Но он, совершенно не слыша и не замечая её, уставился на свои пыльные башмаки и беззвучно шевелил губами. Потом, резко вскинув голову, сказал:
– Или таков замысел? Создать человечество, а потом мучить его нещадно из века в век. И всё, оказывается, для того только, чтобы в один прекрасный день решительно сказать на всю вселенную – извините, господа, а вы тут, на этом празднике бытия, и вовсе лишние! Пусть останутся лишь те, кто напрочь забыл о своем божественном происхождении, пусть пребудут в веках лишь они, толстые кошельки на ножках и прочая ползучая дрянь, у которой брюхо тащится по земле от бесконечного потребления… А человек, который звучит гордо, пусть лучше уйдет. Совсем уйдет! Так, что ли? – уже прокричал он, подняв голову вверх, к небу. – Нет, замысел божий не мог быть таким. Не мог!
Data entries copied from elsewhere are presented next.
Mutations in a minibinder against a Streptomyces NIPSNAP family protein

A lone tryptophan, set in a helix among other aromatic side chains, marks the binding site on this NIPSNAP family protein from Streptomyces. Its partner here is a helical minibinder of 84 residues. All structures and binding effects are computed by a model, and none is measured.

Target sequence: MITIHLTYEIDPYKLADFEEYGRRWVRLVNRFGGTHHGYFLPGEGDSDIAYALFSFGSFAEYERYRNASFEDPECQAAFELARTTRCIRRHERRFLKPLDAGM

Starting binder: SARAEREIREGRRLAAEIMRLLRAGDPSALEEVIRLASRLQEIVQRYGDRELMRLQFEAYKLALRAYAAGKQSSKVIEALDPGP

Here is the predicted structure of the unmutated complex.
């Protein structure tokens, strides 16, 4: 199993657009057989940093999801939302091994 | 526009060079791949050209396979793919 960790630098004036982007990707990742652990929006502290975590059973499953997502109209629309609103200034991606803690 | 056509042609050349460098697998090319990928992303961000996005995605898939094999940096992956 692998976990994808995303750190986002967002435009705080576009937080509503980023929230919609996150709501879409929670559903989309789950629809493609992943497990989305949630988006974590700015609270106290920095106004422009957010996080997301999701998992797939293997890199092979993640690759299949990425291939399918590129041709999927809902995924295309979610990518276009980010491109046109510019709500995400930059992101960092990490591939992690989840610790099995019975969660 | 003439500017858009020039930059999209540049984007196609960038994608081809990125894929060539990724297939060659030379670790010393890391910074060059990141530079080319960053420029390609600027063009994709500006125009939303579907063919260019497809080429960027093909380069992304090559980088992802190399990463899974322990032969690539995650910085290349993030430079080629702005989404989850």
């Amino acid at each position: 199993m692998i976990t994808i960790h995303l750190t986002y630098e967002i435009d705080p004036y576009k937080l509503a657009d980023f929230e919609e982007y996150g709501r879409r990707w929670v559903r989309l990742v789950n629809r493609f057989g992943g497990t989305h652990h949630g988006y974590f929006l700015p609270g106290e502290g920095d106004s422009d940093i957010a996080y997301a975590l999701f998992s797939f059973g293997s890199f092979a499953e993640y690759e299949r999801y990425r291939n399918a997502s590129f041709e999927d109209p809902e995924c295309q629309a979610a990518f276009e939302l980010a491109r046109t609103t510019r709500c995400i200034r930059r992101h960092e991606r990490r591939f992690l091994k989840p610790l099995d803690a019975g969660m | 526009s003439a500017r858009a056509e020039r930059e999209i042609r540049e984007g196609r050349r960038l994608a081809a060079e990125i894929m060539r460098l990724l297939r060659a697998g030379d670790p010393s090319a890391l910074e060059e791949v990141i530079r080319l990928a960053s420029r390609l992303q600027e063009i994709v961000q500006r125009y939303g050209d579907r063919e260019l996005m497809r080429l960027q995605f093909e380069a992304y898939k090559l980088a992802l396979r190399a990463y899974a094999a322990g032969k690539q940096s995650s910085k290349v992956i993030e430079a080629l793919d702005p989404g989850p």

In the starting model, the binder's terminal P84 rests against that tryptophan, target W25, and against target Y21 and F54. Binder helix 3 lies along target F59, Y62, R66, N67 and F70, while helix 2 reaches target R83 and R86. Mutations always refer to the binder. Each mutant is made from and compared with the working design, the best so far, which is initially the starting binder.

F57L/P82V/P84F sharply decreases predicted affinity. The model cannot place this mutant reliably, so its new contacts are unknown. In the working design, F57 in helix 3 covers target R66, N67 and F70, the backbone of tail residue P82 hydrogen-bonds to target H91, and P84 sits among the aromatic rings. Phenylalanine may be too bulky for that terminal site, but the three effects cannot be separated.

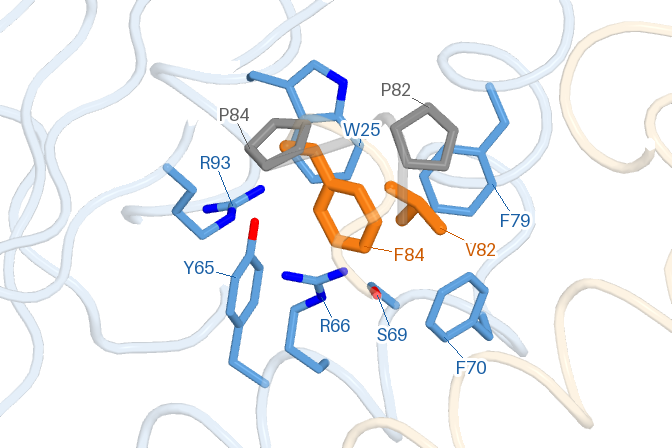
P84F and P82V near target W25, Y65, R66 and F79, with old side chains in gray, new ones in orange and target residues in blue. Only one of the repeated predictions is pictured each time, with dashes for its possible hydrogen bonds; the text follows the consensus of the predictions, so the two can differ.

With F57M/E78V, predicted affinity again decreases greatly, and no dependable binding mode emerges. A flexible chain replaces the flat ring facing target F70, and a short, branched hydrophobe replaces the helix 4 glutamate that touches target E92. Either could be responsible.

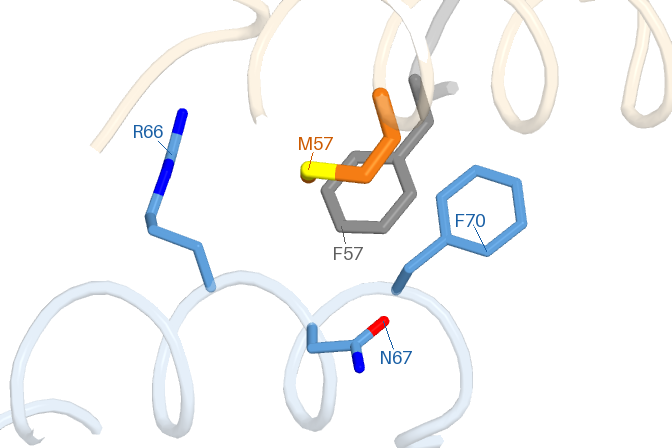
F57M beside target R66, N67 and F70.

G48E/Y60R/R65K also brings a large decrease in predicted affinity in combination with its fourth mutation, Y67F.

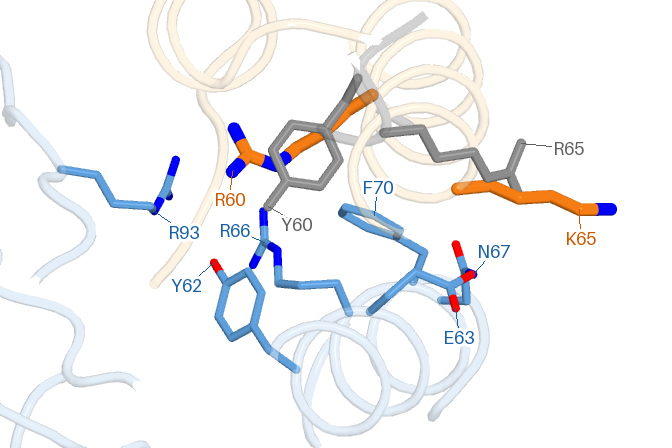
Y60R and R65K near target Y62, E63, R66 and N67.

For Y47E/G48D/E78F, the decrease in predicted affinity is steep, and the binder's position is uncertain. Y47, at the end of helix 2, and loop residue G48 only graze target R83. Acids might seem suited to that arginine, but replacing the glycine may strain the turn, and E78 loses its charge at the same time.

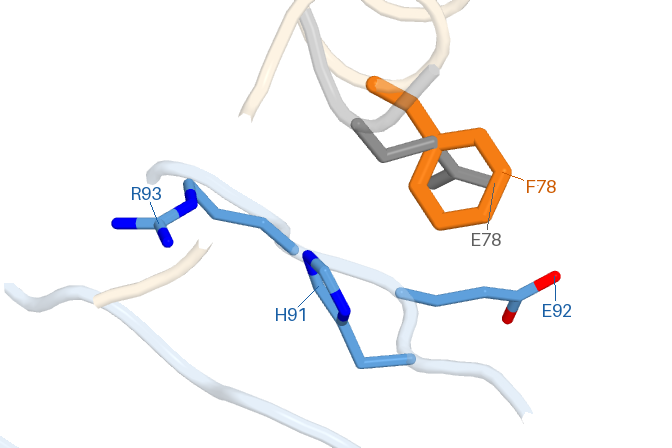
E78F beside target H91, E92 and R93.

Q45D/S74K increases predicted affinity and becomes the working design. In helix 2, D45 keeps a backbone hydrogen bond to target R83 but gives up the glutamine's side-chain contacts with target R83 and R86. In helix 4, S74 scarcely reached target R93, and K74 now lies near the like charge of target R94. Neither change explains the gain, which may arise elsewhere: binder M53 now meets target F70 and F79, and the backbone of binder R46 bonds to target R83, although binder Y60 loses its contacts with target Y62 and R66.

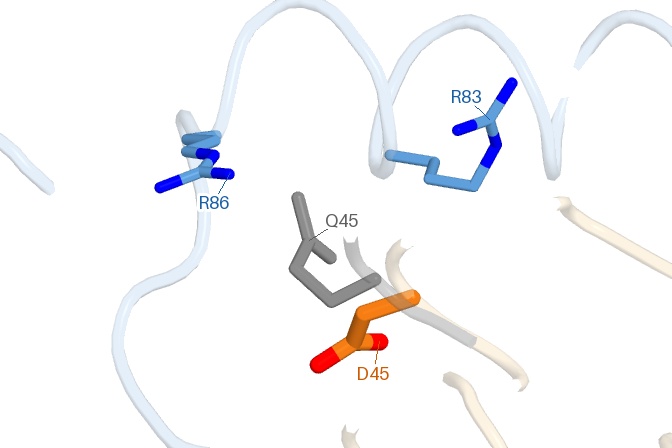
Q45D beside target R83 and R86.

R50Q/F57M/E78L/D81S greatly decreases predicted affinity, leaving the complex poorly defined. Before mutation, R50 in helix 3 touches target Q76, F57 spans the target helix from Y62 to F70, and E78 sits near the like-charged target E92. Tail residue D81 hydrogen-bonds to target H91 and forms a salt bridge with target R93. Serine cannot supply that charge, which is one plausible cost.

Он с отвращением оглядел своё убогое жилище. Голые доски лежака, едва прикрытые ветхим матрацем с торчащей из всех дыр сухой травой осокой, с треском рухнули, когда хозяин этого логова в сердцах стукнул по ним большим дрожащим кулаком. Поднялось облако душной пыли, труха обильно посыпалась на пол…
– Ладно, выйдем пока на волю, чихаешь, смотрю… – сказал он, вдруг пробудившись от морока, смущенно и даже чуть-чуть ласково.
– Да, действительно, может, на дворе поговорим, – обрадовалась Наталья Васильевна, больше не в силах сдерживать одолевавшее её чиханье.
Они вышли на крылечко, верхняя ступенька которого была вырвана с мясом. Ржавые гвозди угрожающе нагло торчали наружу.
– Меня здесь считают тронутым. Говорят, блажь на себя напустил. Не верь. Я – в уме. Более чем они все. Да, я бежал впереди прогресса, думал о завтрашнем дне, забывая о дне текущем. И за это можно человека ненавидеть, потому что большинство людей живет здесь и теперь. И этих людей тоже надо уважать. Они – навоз земли. Без них земля перестанет родить и нечего кушать будем тем, кто мнит себя солью… Нет, я не иронизирую на сей счет, не подумай… Я и в самом деле мню о себе высоко. Я – соль земли и знаю, моё вечное будущее никуда от меня не уйдет. Но я уже оттуда… – он поднял палец кверху, – из своего прекрасного далека, не смогу ничем помочь этим жалким, живущим здесь и теперь, ибо это их зребный удел. Барьер, который им не суждено преодолеть… Когда думаешь обо всем этом вот так вот, становится очень горько от вопиющей несправедливости. Вот представь себе на чуток, что они, эти люди, вдруг поняли бы через озарение, какая бездна раскроется перед ними после того, как закончится это их сытое и веселое «здесь и теперь»? Какие горькие слезы будут точить на смертном одре их глаза, но всё бесполезно… Выбор сделан, жизнь – прожита. И другой такой вам никто уже не даст! Вот можно думать обо всем этом спокойно и не плакать от жалости к людям? Ведь если бы знали они наперед свою судьбу, согласились ли бы они по доброй воле, а не в наказание, быть навозом земли? Или поперли бы всем скопом в очередь за солью?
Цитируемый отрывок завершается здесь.